2014-12-23 Thread Matt Karney
I've gone through the CNA (Cisco Networking Academy) program at a US college 
and got a 4 year Bachelors of Science from there. The program took me through 
CCNP level courses and prepared me well for taking the CCNP level certs. They 
also touched on a broad swath of technology from monitoring systems (namely 
MRTG and PRTG), to wireless, to audio/video basics, etc. And it follows the 
CCNP (and CCNA for those level courses). So when those change, like they did a 
few years ago from the 4 test to 3 test versions the curriculum was modified 
accordingly. Now yes there is some emphasis on a lot of older technologies, 
but they don't know where your career will go. So while I probably won't run 
into frame relay much, I could. And how routing protocols work in that 
environment are not the same as Ethernet based topologies. 

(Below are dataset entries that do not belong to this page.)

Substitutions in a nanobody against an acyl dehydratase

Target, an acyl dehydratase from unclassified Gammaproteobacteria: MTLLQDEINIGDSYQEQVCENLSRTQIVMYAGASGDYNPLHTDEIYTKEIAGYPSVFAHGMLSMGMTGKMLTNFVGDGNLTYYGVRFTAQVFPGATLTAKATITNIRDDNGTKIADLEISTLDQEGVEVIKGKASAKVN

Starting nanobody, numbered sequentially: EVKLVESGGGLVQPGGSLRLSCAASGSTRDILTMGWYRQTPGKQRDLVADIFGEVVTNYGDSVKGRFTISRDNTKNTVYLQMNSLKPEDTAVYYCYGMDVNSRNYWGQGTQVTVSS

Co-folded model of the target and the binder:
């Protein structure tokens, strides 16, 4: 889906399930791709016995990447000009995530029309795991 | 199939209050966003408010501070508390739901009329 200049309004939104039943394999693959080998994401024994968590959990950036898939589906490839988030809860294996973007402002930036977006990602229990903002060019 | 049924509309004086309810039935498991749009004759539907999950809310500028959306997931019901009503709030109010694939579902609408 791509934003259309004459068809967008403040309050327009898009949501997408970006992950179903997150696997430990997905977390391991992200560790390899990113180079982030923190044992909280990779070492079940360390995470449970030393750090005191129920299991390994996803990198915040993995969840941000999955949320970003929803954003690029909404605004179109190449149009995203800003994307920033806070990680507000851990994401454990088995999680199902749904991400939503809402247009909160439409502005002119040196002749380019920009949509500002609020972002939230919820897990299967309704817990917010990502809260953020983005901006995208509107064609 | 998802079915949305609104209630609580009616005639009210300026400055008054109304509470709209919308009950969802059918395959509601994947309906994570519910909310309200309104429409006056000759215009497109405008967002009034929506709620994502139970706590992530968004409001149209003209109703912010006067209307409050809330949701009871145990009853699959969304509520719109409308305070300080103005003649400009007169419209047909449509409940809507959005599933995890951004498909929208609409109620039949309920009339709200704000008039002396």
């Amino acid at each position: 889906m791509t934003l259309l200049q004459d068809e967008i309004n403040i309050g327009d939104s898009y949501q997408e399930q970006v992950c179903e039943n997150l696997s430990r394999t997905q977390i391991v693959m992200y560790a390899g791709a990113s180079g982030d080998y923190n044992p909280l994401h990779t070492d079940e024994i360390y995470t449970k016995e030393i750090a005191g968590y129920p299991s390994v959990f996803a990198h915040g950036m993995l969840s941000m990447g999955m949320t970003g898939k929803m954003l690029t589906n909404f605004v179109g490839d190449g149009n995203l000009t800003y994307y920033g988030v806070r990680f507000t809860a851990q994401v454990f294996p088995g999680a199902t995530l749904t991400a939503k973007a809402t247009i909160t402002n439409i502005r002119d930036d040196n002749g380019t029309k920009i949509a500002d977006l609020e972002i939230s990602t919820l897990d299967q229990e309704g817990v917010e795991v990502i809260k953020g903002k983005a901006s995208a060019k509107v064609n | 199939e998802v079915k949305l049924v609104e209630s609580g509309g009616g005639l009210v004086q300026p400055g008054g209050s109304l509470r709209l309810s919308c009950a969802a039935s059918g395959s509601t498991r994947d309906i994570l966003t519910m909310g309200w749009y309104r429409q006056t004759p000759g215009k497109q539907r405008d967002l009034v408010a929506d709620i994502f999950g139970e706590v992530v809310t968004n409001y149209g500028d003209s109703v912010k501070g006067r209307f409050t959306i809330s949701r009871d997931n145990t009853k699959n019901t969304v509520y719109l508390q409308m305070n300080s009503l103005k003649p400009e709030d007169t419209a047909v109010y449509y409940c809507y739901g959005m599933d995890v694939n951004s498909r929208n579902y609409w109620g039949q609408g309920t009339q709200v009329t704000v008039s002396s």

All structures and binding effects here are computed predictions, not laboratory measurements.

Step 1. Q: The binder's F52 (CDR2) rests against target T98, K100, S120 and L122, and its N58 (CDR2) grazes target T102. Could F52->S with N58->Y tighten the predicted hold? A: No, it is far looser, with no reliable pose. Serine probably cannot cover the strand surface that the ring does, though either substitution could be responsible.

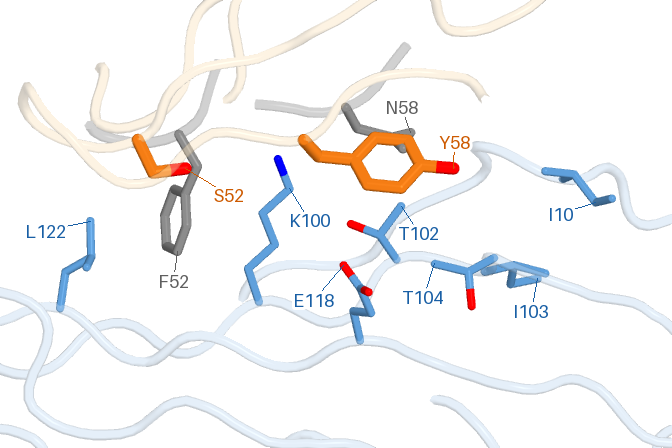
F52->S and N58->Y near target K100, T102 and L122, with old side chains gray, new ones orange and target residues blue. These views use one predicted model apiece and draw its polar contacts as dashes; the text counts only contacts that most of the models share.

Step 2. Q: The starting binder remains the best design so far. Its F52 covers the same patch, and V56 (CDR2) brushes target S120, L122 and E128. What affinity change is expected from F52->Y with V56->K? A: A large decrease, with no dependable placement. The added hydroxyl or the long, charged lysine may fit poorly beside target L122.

The largest issue I found with my program I went through was that it simply was 
very arbitrary and isolated from what the real world is. And part of that is 
that they taught based off the Cisco courses. But it would have been nice to 
have some classes that were more real world interactions of how things work. 
For example, BGP communities or AS prepending were not touched in the courses. 
Or how video/voice is done in the real world (nobody really does a CLI phone 
system in Cisco VoIP phones which is what we were using). And we never touched 
Nexus stuff, which was still new at the time to be fair. We also learned on PIX 
firewalls and only had a few ASA's. 

But overall it gave a fairly good foundation to build on, which was the point 
for me. I believe that networking is more akin to a trade than standard 4 year 
program in a business degree. Every situation, career, environment does things 
differently. Whereas accounting is going to be pretty much the same anywhere, 
just with some different applications used potentially. 

-Original Message-
From: NANOG [mailto:nanog-boun...@nanog.org] On Behalf Of Kinkaid, Kyle
Sent: Tuesday, December 23, 2014 10:38 AM
To: Javier J
Cc: nanog@nanog.org
Subject: Re: How our young colleagues are being educated

In addition to my 9 to 5 job of network engineer, I teach evening courses at 
a US community college (for you non-USers, it's a place for the first 2-years 
of post-secondary education, typically before proceeding to a full 4-year 
university).  The community college I work at participates in the Cisco Academy 
program which trains students to get specific Cisco certifications like CCNA, 
CCNP, CCNA Security.

I feel like the Cisco Academy program does a pretty good job at training the 
students and and addresses many of the issues you found with education in US.  
Without knowing for sure, your description sounds like that of a traditional 
4-year university curriculum.  The Cisco Academy program focuses on being 
up-to-date (revisions happen every 4 years or so) and emphasizes working with 
(preferably physical) routers and switches from day one.  I've found 4-year 
universities, if they have networking courses at all, cover too much 
theoretical material, emphasize legacy technologies, and are updated only when 
they must.

Further, when in front of students, I always try and relate the material to 
either what they have experienced in their professional lives (if they are 
already working) or to what I see in my job regular.  I try and keep the 
students focused on what's practical and only discuss theory and abstract ideas 
when necessary.  I might not be able to do that if I was a professor at a 
4-year university, having worked hard on a Ph.D. then on getting tenure.  I 
think it's important to seek to be educated at schools and seek to hire from 
schools where the instructors have copious practical experience and, 
preferably, experience which is concurrent with their teaching experience.  
That will hopefully get you a corps of workers who are better prepared for a 
job from day one.

Just my 2 cents.

P.S. This is not to denigrate the value of a Ph.D. or academia.  My mentor in 
my network engineering career has a Ph.D. in Mathematics and having that 
high-level education was a boon to his being able to understand difficult 
networking concepts.

On Mon, Dec 22, 2014 at 1:13 AM, Javier J jav...@advancedmachines.us
wrote:

 Dear NANOG Members,

 It has come to my attention, that higher learning institutions in 
 North America are doing our young future colleagues a disservice.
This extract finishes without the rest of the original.